Rubén Darío

A Rubén le debemos la poesía moderna en español. Él es la trinidad, padre, hijo y santísimo cisne de la que saldrá todo. Estamos celebrando el centenario de su muerte, pero no parece que lo celebre nadie. La España ciega que se mira un ombligo que no existe, la España que cree que lo moderno es el caudillismo de los Tirano Banderas que otro modernista, Valle, dejó fijados para la historia y para la literatura. La España chata que ignora a Rubén. La España que se parece más que nunca otra vez a aquella que se desangró en Cuba y ya no volvió nunca.

Y sin embargo, Rubén trae de su América, que es la nuestra, a una España, que es la suya, en un curioso giro, nada menos que todo aquello con lo que la Francia de Baudelaire, Rimbaud y, sobre todos, Verlaine, había transformado no sólo la lírica, sino el concepto mismo del arte moderno, de lo que hemos sido hasta que la tonticorta posmodernidad lo convirtió en juguetito tecnológico y concepto sin materia.
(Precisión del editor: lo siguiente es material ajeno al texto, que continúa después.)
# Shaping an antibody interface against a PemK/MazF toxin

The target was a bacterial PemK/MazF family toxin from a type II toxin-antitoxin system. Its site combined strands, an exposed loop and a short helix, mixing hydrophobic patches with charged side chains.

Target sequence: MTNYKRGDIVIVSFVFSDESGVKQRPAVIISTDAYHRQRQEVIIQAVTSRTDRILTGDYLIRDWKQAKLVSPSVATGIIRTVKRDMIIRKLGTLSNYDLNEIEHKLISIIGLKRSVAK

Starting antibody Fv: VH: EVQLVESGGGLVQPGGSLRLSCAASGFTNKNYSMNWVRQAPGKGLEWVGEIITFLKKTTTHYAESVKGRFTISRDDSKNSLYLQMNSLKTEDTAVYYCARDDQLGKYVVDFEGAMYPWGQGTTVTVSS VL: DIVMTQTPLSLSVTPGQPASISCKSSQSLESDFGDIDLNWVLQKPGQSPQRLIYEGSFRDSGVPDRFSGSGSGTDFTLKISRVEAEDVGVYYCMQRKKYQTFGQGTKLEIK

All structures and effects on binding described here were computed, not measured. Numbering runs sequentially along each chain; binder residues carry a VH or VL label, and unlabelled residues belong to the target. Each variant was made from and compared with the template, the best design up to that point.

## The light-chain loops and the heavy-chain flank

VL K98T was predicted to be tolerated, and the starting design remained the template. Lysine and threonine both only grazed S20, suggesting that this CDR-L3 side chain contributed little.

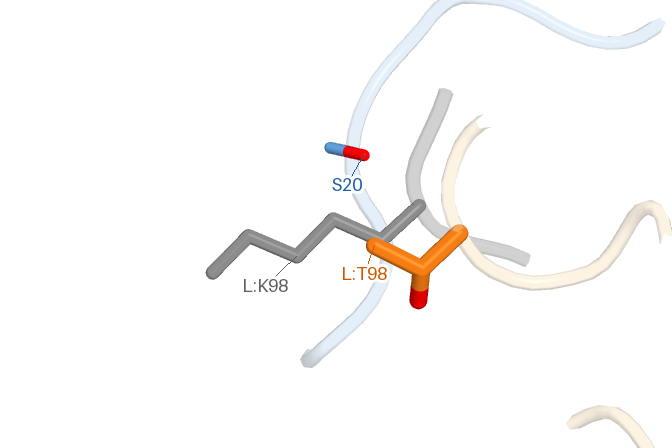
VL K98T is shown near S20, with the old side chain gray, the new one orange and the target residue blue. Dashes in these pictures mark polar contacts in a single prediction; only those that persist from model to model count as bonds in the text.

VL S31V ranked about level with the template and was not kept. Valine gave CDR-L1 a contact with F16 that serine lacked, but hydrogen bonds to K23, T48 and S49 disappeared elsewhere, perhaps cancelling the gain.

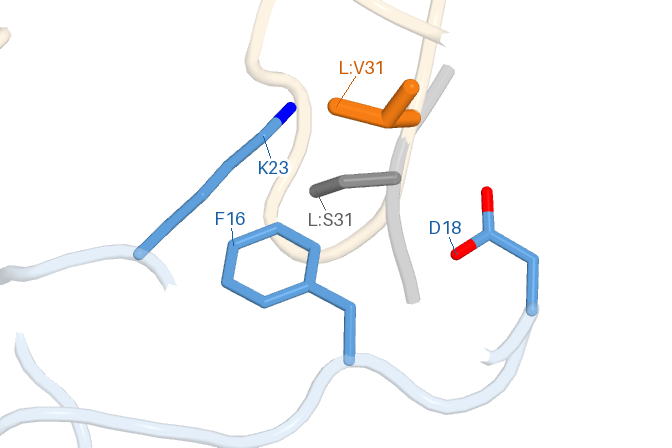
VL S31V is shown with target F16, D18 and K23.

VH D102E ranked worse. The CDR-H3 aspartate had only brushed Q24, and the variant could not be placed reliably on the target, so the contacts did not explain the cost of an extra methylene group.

Rubén será la libertad creativa, la exaltación de la imaginación como vía de escape de la mediocridad, tanto hacia pasados más nobles, como hacia tierras y estéticas más refinadas, siempre Oriente, refugios de un espíritu que no encontraba a su alrededor más que la simpleza del realismo y los garbanzos.

Él es el primero que nos enseñará que el objeto de la poesía ha de ser siempre la belleza, y que el arte es autónomo respecto de la realidad y de la misma vida, porque ha de ser mejor que ellas, ha de ser su consuelo, ha de ser el que abra nuestras almas a las vidas que hubiéramos querido vivir, a los mundos libres en los que hubiéramos querido ser. La poesía ha de ser el alimento verdadero de cualquier espíritu que sueñe. La Poesía es la verdad, y los cisnes, el interrogativo cuello de los cisnes, su delicadeza, su blancura, el Blasón que la represente.

Y luego vinieron sus “Cantos de vida y esperanza” para devolvernos en ellos la España que nosotros habíamos dejado de ser, la que perdió sus barcos, de nuevo, y también la honra en la bahía de Santiago. La que ya nunca seremos, la España de la esperanza de los pueblos de América frente al Águila bicéfala del Imperio, que tanto detestaba.

La lectura de la “Oda a Roosevelt” o “Al Rey Óscar” nos redoblan hoy la melancolía. Ya no hay león español, querido Rubén, y nuestros enemigos no son el Imperio ni los países que anhelaban echarnos de la Historia. Ya no somos enemigo para nadie. Salvo para nosotros.